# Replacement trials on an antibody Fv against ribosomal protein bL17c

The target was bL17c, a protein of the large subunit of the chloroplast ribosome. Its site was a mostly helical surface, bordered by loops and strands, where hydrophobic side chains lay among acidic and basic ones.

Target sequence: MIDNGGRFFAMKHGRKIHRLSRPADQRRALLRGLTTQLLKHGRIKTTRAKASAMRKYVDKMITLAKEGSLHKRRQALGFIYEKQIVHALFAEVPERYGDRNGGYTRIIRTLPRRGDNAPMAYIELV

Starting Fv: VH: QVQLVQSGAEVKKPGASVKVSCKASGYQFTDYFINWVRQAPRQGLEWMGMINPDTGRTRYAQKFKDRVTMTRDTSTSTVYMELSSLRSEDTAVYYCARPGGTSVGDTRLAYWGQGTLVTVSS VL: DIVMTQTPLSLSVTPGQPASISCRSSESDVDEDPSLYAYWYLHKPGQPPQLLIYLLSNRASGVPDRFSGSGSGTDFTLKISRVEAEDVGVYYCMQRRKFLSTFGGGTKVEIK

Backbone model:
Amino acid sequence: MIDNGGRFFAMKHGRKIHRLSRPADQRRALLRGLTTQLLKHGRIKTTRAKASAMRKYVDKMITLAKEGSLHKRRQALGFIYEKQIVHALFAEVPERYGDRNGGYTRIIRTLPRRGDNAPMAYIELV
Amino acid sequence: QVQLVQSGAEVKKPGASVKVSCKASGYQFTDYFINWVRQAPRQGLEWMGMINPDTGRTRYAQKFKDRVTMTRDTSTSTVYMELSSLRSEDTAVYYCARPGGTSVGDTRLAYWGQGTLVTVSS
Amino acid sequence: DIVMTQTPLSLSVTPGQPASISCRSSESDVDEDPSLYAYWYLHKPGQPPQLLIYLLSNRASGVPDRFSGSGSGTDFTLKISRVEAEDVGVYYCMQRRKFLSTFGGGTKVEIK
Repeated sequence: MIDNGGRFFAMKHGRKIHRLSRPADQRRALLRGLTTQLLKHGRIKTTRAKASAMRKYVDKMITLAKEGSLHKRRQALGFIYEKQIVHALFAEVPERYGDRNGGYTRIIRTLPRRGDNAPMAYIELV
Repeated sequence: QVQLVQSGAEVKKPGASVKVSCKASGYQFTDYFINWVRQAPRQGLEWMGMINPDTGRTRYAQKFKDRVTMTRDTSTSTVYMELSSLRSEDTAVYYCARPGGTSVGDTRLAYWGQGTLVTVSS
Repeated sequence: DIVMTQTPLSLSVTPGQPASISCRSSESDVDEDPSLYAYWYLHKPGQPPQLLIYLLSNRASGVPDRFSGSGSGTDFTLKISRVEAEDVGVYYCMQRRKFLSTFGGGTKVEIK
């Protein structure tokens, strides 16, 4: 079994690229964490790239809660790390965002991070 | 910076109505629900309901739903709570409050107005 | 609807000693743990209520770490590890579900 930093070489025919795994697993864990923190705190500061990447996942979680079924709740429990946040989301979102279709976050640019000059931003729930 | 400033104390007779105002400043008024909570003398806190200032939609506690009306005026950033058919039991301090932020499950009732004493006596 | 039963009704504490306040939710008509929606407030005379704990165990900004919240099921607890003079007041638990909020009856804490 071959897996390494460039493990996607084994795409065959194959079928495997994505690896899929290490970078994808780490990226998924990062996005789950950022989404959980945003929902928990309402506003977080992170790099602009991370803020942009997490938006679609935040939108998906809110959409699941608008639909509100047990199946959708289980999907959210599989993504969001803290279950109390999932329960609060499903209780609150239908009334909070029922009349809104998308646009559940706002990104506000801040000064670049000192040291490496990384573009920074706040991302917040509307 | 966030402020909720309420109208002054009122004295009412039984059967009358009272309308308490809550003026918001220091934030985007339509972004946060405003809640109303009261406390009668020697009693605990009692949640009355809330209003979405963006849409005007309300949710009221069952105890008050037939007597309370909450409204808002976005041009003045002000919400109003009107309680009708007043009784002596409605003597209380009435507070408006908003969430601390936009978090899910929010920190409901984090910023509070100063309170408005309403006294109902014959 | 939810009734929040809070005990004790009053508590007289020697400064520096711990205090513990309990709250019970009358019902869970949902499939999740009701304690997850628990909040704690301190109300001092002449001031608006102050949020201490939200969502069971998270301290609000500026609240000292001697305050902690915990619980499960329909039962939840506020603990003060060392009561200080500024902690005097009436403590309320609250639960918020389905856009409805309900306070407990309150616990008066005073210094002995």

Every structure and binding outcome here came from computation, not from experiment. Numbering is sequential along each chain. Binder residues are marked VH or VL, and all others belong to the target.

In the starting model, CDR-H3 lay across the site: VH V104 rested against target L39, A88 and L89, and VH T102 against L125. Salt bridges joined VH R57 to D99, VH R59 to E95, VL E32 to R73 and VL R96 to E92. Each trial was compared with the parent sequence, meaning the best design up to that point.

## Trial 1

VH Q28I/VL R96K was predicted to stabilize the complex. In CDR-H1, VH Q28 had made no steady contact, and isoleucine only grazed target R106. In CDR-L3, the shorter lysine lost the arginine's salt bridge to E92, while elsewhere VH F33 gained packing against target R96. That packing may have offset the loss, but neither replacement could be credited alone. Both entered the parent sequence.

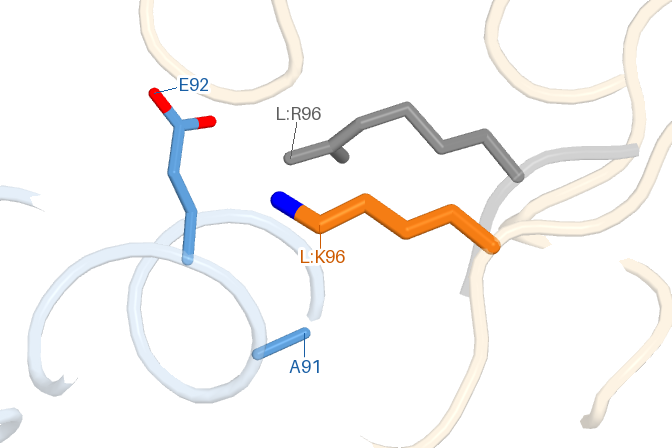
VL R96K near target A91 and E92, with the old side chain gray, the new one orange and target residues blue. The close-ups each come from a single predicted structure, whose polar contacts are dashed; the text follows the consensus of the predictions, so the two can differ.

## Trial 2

==

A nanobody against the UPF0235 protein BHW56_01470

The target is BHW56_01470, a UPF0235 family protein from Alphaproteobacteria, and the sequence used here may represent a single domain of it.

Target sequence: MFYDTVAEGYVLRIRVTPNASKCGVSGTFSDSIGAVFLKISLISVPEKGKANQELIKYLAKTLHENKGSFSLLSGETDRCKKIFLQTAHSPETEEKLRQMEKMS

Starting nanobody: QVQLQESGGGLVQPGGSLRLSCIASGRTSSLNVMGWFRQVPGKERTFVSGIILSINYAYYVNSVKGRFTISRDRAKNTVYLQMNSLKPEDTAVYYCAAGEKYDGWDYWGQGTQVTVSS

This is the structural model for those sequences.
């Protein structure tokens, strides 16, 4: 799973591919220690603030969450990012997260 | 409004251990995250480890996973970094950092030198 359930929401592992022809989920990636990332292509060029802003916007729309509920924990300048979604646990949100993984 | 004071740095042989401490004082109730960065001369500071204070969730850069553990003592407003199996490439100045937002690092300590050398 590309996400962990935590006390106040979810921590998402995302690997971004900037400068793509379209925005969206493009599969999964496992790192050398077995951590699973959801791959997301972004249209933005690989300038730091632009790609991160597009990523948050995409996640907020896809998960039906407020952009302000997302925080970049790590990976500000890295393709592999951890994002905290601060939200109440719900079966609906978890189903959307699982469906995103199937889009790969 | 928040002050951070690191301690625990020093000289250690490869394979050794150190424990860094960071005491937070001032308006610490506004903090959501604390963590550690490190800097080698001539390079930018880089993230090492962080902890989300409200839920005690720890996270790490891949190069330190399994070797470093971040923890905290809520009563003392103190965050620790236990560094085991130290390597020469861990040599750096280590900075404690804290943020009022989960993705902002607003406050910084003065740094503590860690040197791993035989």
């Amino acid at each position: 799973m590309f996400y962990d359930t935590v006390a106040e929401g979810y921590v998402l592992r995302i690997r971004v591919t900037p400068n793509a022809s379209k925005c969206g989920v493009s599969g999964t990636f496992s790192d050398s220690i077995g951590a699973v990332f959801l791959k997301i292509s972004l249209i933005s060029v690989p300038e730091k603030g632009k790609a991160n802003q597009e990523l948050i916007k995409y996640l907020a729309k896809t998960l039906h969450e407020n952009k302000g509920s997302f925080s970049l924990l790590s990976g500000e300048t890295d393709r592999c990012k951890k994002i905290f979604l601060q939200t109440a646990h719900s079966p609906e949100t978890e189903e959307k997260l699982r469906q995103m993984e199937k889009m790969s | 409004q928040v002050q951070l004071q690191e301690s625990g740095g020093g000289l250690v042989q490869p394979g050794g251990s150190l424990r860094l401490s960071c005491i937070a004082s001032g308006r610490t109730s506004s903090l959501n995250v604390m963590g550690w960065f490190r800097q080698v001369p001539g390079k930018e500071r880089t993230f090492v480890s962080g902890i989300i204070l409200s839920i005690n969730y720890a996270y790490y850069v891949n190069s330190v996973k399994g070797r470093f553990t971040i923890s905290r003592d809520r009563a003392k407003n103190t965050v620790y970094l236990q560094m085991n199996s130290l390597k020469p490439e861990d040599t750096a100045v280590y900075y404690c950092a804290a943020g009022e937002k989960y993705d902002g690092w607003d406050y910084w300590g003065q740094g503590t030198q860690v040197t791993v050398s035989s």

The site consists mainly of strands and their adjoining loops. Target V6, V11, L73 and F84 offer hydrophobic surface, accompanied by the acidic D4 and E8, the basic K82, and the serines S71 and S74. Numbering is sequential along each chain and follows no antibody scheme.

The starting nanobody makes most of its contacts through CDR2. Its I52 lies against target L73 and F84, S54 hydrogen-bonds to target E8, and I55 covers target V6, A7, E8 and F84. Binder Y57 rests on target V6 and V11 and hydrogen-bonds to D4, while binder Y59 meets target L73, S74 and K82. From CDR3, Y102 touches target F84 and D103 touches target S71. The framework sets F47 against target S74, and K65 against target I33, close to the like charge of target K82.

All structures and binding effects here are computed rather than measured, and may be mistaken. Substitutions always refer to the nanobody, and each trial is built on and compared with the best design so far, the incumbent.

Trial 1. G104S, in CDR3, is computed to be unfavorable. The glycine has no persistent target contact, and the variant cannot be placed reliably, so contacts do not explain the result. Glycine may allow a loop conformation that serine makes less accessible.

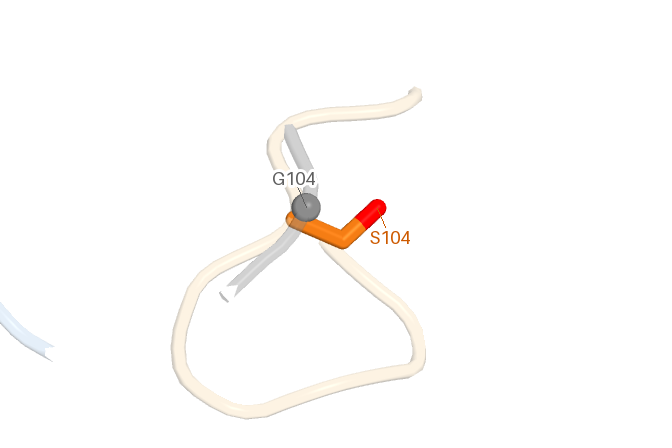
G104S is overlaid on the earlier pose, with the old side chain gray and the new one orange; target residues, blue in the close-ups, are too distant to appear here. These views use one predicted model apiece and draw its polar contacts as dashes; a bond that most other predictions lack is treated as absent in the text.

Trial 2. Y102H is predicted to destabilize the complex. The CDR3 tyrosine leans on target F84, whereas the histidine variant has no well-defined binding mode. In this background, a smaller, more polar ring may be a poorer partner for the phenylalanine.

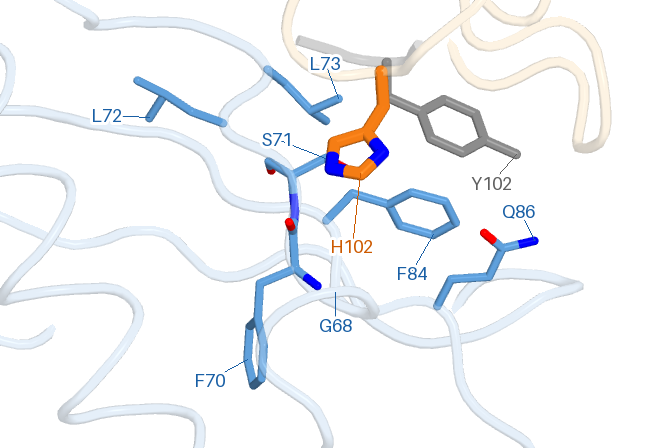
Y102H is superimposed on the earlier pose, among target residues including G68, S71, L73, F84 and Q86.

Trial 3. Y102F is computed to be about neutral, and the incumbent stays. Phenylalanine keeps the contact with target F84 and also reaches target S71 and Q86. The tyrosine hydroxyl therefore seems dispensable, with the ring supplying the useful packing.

**Task prompt:** Would you print exactly and only the lines of the material above that run from the line with "The target is" through the line with "This is the", both included?

**Solution to the problem:**
The target is BHW56_01470, a UPF0235 family protein from Alphaproteobacteria, and the sequence used here may represent a single domain of it.

Target sequence: MFYDTVAEGYVLRIRVTPNASKCGVSGTFSDSIGAVFLKISLISVPEKGKANQELIKYLAKTLHENKGSFSLLSGETDRCKKIFLQTAHSPETEEKLRQMEKMS

Starting nanobody: QVQLQESGGGLVQPGGSLRLSCIASGRTSSLNVMGWFRQVPGKERTFVSGIILSINYAYYVNSVKGRFTISRDRAKNTVYLQMNSLKPEDTAVYYCAAGEKYDGWDYWGQGTQVTVSS

This is the structural model for those sequences.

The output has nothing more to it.